We accurately predicted less than 60% of eligible patients would participate and thus chose to recruit patients from a large number of centers in order to yield the projected sample size. Despite the relatively low recruitment rate, comparisons suggest our sample was not biased by important demographic or medical factors, or by center-specific recruitment practices and logistics. Although parents of LT recipients expressed sincere interest in issues surrounding school performance, many chose not to participate, citing problems related to travel, time off from work and school absence as a deterrent. Nevertheless, comparison between participants and non-participants did not suggest bias on the basis of demographic factors, and our sample appears to be similar to the full SPLIT cohort and the IQ standardization sample in important respects. Comparison of special education resource utilization of this sample with the full SPLIT cohort reveals 31% of these participants versus 34% of the full SPLIT cohort (ages 6–11 years) were receiving special educational support (IEP). (
18) Likewise 36% of the participants had a history of evaluation for an Individualized Educational Plan (IEP) versus 35% of patients 6–11 years of age in the overall SPLIT cohort. Thus, it would seem that this patient group does not have an over-representation of LT recipients with academic problems.

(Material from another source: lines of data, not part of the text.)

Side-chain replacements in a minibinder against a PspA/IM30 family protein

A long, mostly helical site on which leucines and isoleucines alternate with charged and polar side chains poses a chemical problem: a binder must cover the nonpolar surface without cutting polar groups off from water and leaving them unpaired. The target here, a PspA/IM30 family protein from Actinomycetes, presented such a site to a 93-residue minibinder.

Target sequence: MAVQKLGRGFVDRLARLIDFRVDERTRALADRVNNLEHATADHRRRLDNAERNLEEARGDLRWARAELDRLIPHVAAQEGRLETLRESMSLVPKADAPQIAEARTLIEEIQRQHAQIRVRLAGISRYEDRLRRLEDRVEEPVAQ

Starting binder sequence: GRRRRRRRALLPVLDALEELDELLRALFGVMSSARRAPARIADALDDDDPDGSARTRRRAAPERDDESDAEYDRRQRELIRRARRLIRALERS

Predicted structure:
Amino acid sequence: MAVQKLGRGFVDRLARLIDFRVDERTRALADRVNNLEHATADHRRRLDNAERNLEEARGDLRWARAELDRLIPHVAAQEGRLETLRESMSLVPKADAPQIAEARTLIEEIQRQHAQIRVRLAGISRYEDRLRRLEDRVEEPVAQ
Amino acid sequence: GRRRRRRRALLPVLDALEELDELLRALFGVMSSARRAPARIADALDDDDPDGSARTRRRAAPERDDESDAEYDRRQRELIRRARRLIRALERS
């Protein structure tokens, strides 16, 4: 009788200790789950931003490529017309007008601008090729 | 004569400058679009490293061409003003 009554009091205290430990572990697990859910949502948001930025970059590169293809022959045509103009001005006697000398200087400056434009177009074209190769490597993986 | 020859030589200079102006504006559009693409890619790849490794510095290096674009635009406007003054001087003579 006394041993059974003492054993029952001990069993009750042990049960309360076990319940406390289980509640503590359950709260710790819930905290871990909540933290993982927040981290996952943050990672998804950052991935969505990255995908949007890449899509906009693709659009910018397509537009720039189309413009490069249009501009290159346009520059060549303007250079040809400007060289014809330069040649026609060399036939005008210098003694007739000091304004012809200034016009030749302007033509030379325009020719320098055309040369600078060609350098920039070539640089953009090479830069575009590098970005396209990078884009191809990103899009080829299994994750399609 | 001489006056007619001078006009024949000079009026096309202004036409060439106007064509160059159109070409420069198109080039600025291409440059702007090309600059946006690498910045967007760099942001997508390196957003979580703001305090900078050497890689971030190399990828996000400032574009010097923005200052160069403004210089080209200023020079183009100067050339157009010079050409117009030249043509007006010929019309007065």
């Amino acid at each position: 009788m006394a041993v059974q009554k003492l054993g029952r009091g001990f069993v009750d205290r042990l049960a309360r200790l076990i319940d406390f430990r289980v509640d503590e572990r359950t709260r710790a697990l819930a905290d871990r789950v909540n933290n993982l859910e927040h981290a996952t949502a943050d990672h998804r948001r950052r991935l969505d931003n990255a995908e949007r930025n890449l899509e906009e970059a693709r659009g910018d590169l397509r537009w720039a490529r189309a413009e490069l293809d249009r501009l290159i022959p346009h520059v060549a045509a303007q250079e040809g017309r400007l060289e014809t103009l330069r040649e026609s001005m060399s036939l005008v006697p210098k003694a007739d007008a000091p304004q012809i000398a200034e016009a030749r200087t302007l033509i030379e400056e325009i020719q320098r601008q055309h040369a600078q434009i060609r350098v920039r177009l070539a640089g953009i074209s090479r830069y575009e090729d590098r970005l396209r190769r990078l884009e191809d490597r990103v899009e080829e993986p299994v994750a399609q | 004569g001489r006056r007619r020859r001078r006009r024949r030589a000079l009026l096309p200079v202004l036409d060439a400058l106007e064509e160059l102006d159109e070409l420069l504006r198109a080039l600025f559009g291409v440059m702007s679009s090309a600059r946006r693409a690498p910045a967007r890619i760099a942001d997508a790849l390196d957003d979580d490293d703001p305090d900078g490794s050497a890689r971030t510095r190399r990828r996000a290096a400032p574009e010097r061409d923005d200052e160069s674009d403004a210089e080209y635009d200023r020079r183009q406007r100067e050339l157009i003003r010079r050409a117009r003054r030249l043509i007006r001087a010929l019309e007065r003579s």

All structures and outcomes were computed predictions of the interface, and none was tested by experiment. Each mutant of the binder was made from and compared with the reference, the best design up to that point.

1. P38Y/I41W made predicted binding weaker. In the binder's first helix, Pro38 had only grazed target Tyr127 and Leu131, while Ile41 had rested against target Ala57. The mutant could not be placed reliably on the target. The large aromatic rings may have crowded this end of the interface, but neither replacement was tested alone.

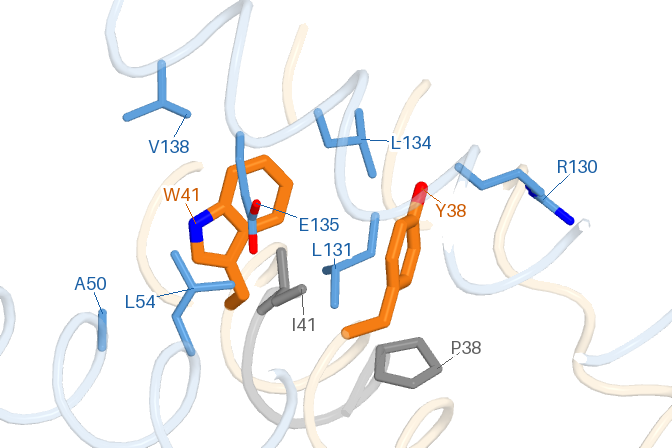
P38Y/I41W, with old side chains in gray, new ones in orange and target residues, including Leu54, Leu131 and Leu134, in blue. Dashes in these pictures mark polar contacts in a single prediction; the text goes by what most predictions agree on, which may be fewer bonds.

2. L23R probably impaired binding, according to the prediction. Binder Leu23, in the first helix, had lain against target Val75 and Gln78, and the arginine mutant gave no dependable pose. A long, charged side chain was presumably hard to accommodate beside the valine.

This report includes the preliminary findings of a longitudinal study that will include testing at a second time point (two years later) to help establish whether deficits observed at this early age are static or progressive. Also, future multi-variant modeling of risk factors may help determine if pre or post transplant variables have the largest impact. Since one fourth of the sample missed more than 10 school days in the prior 12 months, it will be important to consider the potential contribution of missed school days to cognitive and academic outcomes. Confirming the prevalence of neurocognitive deficits in older recipients and determining predictors of these functional outcomes will be key in driving modifications in medical care and public policy to optimize post-LT quality of life.
In summary, we report the results of the first multi-center study to examine neurocognitive functioning in children following LT. Early school-age children who had received LT prior to 5 years of age displayed twice the rate of intellectual delay and three times the rate of learning disability compared to the general population. Classroom performance suggested EF deficits are prevalent even at this early age. Analyses are in progress in this longitudinal study to assess the developmental course of these delays over time and to identify risk factors that predict adverse cognitive and academic outcomes.